Apple Watch vs Garmin Watch: Skiing Features Compared!
Description
Many people track their ski (or snowboard) trips with their watches. They do so in all manner of sports profiles, from running to cycling to skiing. However, for both watches, there are features and apps that are catered specifically to skiing/snowboarding, that track things like number of runs, total descent, chairlift time, and even how you compare to your friends.
For this post, I’m specifically focused on downhill skiing/snowboarding. I’m going to call it ‘skiing’ from here on out, because that’s what I did. But there’s absolutely no difference between the two sports profiles from a watch/app perspective. Both track regardless of whether you’re on one board or two.
Now, from a watch perspective, at a high level, the Garmin watches have built-in features for skiing/snowboarding. Whereas the Apple Watch doesn’t have any built-in features, and you’ll need to use a 3rd party app that can run on the watch. I went with ‘Slopes’, as it seemed to have the clearest website in terms of Apple Watch features (I also briefly tried Snoww). Slopes has both a free version that covers everything you realistically need, and a paid version with extra features ($29/year, or $49 for a family pass with five people).

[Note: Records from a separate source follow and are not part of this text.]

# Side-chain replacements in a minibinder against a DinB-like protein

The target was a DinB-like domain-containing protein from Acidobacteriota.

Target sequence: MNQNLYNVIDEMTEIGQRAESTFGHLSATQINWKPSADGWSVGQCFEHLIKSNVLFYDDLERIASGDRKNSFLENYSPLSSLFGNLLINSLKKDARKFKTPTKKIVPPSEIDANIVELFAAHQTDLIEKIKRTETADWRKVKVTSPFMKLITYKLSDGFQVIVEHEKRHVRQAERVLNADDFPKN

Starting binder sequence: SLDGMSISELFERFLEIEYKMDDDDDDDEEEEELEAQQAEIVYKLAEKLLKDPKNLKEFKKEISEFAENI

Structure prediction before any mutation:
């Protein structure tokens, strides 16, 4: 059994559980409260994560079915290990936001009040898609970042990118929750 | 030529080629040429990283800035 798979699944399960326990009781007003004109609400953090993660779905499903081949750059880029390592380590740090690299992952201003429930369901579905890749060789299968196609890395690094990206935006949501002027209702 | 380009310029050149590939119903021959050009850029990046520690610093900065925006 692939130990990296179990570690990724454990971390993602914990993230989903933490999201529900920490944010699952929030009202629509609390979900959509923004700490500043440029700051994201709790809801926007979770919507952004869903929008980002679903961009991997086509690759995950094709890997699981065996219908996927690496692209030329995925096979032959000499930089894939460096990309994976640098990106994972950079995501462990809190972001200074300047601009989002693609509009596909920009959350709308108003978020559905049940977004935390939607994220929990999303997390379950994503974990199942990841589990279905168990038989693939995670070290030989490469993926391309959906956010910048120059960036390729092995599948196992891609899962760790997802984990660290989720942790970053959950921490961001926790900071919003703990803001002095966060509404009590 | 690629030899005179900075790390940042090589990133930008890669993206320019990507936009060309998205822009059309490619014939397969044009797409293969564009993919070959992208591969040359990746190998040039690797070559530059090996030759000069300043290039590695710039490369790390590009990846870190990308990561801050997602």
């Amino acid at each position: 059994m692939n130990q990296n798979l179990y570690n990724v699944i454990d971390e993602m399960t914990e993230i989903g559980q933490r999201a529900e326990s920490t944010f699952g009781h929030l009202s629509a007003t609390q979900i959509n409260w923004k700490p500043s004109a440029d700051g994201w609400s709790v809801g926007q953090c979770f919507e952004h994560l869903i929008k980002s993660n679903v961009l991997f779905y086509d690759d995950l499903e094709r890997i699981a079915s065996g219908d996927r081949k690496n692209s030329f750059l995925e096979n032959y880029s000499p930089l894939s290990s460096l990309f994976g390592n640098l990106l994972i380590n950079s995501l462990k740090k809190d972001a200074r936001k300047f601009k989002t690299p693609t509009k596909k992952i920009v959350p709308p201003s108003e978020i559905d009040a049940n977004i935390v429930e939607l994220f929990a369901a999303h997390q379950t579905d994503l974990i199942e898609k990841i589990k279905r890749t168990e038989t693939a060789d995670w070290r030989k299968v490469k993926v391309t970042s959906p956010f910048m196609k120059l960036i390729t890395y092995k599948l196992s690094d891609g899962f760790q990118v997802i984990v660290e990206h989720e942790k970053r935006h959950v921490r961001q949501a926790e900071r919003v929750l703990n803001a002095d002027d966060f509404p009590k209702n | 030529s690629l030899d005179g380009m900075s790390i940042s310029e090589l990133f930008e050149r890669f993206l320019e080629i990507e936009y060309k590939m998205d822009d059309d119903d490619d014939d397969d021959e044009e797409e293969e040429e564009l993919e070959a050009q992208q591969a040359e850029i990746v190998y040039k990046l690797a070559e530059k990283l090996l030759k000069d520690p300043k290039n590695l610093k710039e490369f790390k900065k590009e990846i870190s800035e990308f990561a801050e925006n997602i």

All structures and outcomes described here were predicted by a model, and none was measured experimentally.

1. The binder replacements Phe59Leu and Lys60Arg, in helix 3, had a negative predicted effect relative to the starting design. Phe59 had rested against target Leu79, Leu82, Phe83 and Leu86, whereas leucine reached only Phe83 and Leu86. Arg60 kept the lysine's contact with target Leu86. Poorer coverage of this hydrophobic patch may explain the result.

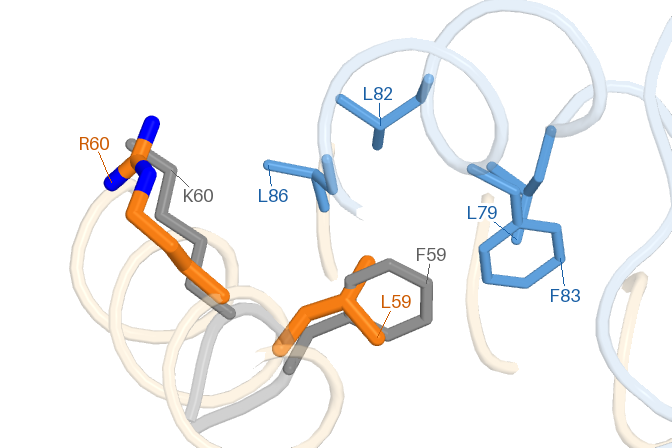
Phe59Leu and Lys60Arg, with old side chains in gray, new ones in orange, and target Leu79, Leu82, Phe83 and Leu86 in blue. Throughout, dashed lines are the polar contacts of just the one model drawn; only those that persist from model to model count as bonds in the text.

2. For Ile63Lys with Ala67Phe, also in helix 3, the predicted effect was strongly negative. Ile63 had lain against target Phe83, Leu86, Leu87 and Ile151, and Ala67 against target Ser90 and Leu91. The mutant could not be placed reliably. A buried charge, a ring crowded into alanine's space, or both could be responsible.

It offers a 7-day trial of the paid features though, which might cover some ski vacations. A friend skiing with us had the free version, and from an on-hill standpoint, it’s basically identical to the paid version. Most of the paid features are around post-skiing analysis.
Finally, from a Garmin watch standpoint, most of their watches with barometric altimeters have skiing/snowboarding modes. Garmin has tweaked the ski mode a bit from last spring (2023) in terms of how it tracks chairlift time. Much older models don’t have those firmware update tweaks, whereas newer models do. I’m just going to show how all the newer models. Practically speaking you probably won’t notice either way.